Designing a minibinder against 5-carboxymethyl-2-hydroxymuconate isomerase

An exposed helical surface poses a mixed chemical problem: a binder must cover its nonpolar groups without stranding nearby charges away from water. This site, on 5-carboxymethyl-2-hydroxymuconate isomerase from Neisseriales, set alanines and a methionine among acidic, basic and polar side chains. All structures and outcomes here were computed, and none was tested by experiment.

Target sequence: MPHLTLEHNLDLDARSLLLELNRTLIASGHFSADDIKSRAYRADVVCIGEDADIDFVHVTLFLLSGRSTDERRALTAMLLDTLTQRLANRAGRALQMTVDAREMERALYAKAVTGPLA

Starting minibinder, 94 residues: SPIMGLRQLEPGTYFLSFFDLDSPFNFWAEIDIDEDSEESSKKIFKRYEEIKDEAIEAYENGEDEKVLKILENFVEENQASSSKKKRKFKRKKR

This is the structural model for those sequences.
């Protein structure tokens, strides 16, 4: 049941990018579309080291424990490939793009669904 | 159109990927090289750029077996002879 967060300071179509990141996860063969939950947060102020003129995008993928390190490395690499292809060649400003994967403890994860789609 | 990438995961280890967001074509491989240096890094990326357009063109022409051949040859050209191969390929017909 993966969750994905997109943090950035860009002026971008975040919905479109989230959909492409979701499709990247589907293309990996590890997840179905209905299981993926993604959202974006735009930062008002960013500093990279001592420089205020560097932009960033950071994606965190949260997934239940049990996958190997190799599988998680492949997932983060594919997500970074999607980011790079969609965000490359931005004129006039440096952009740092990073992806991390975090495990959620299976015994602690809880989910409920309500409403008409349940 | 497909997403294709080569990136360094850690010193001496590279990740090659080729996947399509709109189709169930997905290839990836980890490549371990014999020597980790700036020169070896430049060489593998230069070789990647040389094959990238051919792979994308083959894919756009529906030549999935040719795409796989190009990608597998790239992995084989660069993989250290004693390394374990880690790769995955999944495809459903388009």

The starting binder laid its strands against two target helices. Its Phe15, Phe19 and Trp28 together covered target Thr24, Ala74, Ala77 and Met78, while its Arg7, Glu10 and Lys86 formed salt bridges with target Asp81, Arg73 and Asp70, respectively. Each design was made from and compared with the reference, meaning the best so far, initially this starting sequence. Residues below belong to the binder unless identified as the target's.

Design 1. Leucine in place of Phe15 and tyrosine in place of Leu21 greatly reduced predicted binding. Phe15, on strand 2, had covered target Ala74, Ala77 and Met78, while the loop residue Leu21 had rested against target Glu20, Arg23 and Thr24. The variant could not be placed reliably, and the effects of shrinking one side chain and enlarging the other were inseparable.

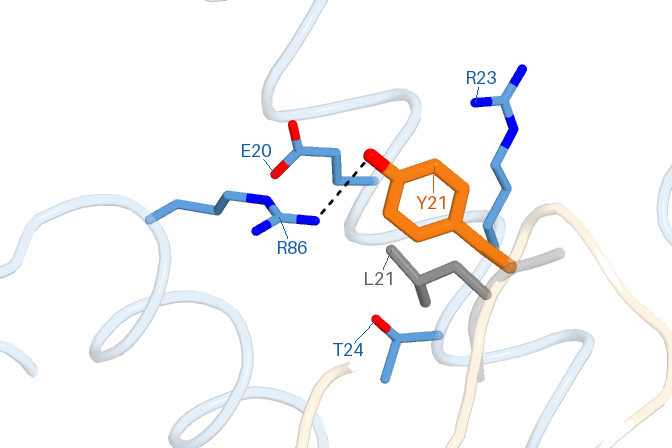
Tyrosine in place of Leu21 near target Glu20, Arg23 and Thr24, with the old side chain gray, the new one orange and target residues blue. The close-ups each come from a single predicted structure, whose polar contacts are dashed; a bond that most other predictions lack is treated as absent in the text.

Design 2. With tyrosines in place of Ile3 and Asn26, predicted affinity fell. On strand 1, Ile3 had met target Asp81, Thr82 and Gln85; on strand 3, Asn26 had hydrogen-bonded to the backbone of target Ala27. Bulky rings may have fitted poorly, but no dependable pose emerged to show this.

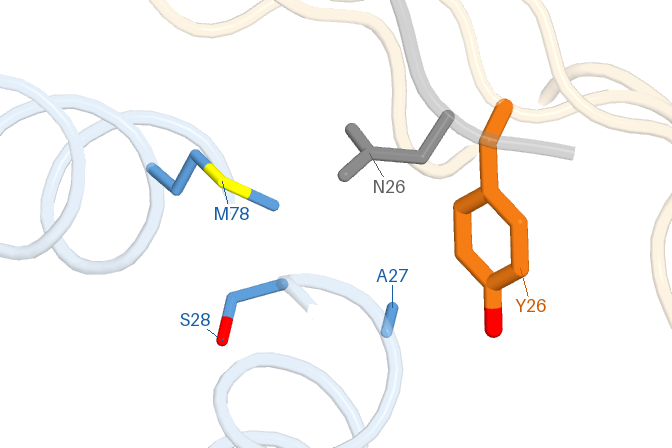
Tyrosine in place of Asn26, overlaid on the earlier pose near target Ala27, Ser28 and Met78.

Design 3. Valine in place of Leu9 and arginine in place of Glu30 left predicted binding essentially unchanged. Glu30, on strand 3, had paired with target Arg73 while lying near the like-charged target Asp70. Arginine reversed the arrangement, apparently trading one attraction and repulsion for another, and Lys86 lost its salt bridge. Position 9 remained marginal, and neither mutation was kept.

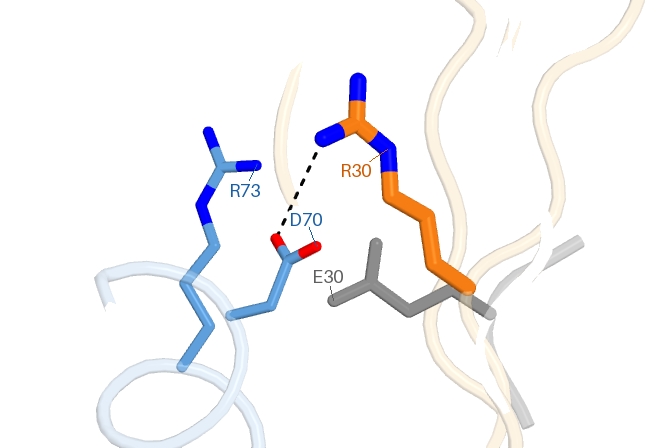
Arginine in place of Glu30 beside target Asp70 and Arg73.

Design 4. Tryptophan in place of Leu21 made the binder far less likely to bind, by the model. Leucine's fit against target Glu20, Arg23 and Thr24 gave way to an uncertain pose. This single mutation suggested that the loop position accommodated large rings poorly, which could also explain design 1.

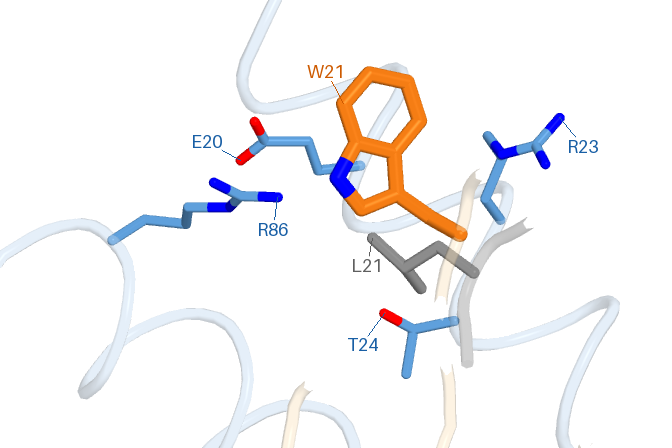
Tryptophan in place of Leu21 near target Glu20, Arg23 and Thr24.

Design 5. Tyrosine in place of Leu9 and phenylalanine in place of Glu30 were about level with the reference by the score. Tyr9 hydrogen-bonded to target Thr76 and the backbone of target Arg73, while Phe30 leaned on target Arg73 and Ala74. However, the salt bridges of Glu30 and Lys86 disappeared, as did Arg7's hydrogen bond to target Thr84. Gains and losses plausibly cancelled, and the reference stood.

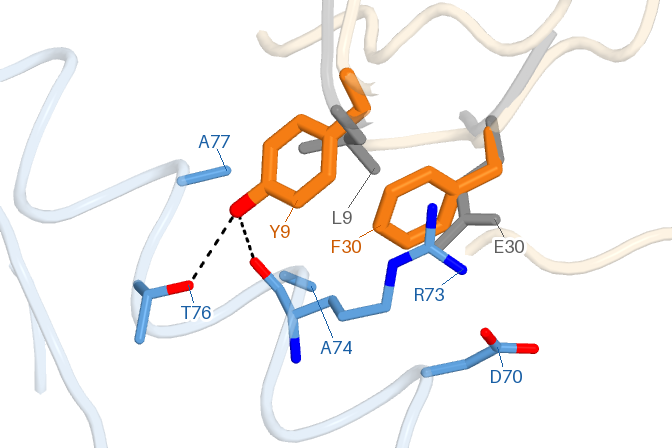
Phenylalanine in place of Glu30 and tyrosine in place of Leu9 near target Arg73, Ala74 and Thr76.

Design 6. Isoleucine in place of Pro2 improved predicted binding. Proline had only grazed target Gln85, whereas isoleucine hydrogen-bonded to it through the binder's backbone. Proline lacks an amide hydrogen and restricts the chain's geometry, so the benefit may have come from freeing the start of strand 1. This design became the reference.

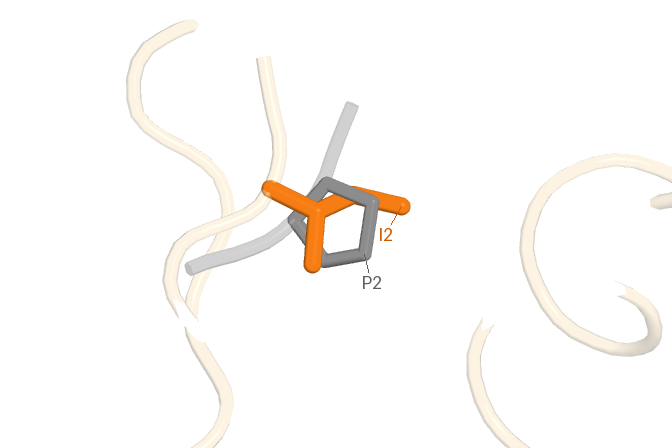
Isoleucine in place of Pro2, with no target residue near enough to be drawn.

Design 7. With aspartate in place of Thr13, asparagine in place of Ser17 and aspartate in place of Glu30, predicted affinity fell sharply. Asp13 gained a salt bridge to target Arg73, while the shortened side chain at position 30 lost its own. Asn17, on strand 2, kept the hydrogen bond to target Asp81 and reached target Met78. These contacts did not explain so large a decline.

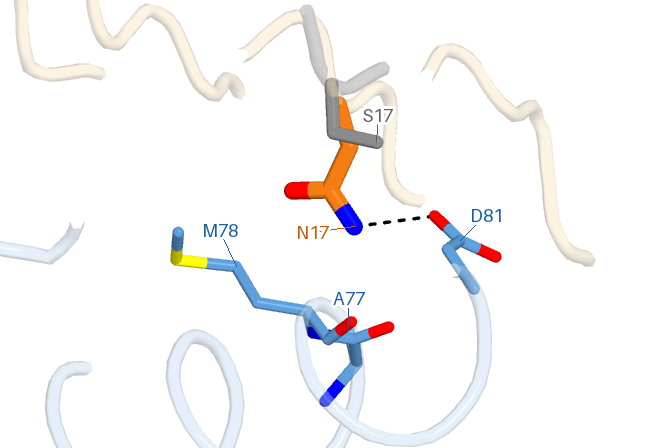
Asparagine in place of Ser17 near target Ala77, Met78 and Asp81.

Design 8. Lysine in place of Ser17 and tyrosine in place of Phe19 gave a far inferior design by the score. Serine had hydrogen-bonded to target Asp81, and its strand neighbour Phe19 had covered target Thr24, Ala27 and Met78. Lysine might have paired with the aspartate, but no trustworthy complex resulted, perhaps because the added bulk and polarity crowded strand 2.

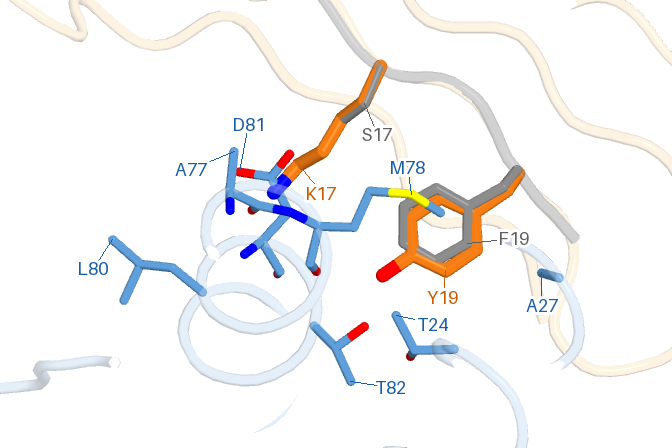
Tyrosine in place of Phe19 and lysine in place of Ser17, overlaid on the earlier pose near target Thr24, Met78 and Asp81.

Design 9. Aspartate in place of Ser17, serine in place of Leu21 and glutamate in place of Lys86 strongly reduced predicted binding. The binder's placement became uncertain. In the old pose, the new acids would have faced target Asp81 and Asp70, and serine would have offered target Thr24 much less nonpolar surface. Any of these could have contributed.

=== TASK TO COMPLETE ===
I'd like the lines above repeated exactly, from the one that contains "Design 8. Lysine" through the one that contains "Tyrosine in place of Phe19 and", with no pictures.

=== SOLUTION TO THE EXERCISE ===
Design 8. Lysine in place of Ser17 and tyrosine in place of Phe19 gave a far inferior design by the score. Serine had hydrogen-bonded to target Asp81, and its strand neighbour Phe19 had covered target Thr24, Ala27 and Met78. Lysine might have paired with the aspartate, but no trustworthy complex resulted, perhaps because the added bulk and polarity crowded strand 2.

Tyrosine in place of Phe19 and lysine in place of Ser17, overlaid on the earlier pose near target Thr24, Met78 and Asp81.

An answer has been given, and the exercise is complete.